BEGIN Data for this exercise

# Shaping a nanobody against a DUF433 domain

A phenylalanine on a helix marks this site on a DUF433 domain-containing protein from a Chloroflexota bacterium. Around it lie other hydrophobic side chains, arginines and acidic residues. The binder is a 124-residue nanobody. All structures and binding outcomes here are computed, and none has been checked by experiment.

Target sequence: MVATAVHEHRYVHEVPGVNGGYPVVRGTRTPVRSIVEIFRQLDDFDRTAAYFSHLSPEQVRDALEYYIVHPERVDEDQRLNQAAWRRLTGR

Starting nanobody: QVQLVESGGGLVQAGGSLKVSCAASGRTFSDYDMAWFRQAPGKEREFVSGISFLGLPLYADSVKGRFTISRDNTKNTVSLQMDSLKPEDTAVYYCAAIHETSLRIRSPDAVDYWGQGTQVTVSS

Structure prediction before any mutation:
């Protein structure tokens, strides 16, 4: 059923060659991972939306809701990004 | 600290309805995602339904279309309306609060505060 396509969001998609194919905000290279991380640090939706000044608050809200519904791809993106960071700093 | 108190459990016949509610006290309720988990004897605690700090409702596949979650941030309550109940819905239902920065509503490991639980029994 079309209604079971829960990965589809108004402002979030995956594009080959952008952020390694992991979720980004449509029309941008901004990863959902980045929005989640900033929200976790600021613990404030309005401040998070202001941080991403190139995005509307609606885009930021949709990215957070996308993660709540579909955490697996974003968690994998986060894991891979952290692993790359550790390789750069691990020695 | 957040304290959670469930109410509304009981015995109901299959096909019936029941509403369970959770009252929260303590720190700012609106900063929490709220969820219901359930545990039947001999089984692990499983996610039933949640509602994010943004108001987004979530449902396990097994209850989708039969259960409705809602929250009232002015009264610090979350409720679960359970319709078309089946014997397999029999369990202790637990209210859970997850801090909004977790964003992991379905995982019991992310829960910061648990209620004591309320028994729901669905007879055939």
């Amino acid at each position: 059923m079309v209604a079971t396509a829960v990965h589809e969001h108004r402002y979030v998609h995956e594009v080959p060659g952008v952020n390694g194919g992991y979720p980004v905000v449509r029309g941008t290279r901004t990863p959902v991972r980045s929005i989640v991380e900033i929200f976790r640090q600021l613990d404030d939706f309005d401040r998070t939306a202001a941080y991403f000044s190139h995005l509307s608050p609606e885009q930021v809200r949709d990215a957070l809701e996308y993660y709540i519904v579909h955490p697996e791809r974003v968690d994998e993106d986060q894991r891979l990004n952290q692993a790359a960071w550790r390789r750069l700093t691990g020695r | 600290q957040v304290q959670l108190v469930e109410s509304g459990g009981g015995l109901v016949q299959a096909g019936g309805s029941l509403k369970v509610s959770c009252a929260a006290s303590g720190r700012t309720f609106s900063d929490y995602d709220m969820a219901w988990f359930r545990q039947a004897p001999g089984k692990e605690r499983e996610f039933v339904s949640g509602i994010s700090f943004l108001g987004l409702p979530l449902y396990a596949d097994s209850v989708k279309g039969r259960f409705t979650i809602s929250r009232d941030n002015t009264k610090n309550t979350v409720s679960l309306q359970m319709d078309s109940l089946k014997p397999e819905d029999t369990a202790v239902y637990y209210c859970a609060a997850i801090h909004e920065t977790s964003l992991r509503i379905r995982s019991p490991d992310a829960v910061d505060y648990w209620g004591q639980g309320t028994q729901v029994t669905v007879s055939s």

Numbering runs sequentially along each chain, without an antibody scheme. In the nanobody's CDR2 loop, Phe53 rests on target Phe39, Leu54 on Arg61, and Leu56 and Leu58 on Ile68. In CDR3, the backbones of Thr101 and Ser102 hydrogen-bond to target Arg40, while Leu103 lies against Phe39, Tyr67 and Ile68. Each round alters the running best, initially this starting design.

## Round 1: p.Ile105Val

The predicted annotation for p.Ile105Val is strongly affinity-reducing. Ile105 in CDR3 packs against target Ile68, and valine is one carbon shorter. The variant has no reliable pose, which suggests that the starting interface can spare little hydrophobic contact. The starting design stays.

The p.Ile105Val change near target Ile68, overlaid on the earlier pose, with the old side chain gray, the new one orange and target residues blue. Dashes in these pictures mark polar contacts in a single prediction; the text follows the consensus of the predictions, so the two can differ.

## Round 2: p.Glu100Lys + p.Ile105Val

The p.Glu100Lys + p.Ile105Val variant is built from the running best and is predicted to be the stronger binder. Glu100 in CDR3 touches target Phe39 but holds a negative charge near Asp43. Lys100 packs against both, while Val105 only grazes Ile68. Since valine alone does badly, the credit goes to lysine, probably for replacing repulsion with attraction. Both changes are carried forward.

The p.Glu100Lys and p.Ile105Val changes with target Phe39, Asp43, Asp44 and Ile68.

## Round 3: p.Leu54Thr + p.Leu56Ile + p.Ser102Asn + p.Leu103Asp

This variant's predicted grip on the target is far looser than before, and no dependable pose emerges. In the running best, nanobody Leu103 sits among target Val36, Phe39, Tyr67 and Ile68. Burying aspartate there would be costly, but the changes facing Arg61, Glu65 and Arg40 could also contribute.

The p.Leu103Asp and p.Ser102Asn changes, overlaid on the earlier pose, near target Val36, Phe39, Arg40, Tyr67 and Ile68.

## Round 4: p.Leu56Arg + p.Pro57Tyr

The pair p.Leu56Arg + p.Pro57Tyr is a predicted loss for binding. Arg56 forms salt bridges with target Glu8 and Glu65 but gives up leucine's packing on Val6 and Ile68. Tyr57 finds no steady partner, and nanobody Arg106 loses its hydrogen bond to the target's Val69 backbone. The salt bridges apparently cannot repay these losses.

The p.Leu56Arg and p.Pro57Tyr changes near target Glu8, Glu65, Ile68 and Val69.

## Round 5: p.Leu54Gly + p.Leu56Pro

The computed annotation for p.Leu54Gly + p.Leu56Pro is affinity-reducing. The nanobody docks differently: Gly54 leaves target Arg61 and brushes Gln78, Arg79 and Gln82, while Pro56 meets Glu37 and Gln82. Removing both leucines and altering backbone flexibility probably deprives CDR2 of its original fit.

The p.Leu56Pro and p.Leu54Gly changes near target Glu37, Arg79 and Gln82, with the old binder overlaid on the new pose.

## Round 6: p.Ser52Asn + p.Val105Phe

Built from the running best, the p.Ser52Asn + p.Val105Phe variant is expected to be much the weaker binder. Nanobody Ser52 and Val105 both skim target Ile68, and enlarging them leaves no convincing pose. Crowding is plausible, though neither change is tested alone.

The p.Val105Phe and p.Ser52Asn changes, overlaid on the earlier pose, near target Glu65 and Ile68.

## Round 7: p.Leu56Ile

END Data for this exercise

[Exercise objective]
Exactly the lines running from the top of the records to the line that contains "structure tokens, strides", inclusive, must be set down, and nothing more.

[Exercise answer]
# Shaping a nanobody against a DUF433 domain

A phenylalanine on a helix marks this site on a DUF433 domain-containing protein from a Chloroflexota bacterium. Around it lie other hydrophobic side chains, arginines and acidic residues. The binder is a 124-residue nanobody. All structures and binding outcomes here are computed, and none has been checked by experiment.

Target sequence: MVATAVHEHRYVHEVPGVNGGYPVVRGTRTPVRSIVEIFRQLDDFDRTAAYFSHLSPEQVRDALEYYIVHPERVDEDQRLNQAAWRRLTGR

Starting nanobody: QVQLVESGGGLVQAGGSLKVSCAASGRTFSDYDMAWFRQAPGKEREFVSGISFLGLPLYADSVKGRFTISRDNTKNTVSLQMDSLKPEDTAVYYCAAIHETSLRIRSPDAVDYWGQGTQVTVSS

Structure prediction before any mutation:
């Protein structure tokens, strides 16, 4: 059923060659991972939306809701990004 | 600290309805995602339904279309309306609060505060 396509969001998609194919905000290279991380640090939706000044608050809200519904791809993106960071700093 | 108190459990016949509610006290309720988990004897605690700090409702596949979650941030309550109940819905239902920065509503490991639980029994 079309209604079971829960990965589809108004402002979030995956594009080959952008952020390694992991979720980004449509029309941008901004990863959902980045929005989640900033929200976790600021613990404030309005401040998070202001941080991403190139995005509307609606885009930021949709990215957070996308993660709540579909955490697996974003968690994998986060894991891979952290692993790359550790390789750069691990020695 | 957040304290959670469930109410509304009981015995109901299959096909019936029941509403369970959770009252929260303590720190700012609106900063929490709220969820219901359930545990039947001999089984692990499983996610039933949640509602994010943004108001987004979530449902396990097994209850989708039969259960409705809602929250009232002015009264610090979350409720679960359970319709078309089946014997397999029999369990202790637990209210859970997850801090909004977790964003992991379905995982019991992310829960910061648990209620004591309320028994729901669905007879055939």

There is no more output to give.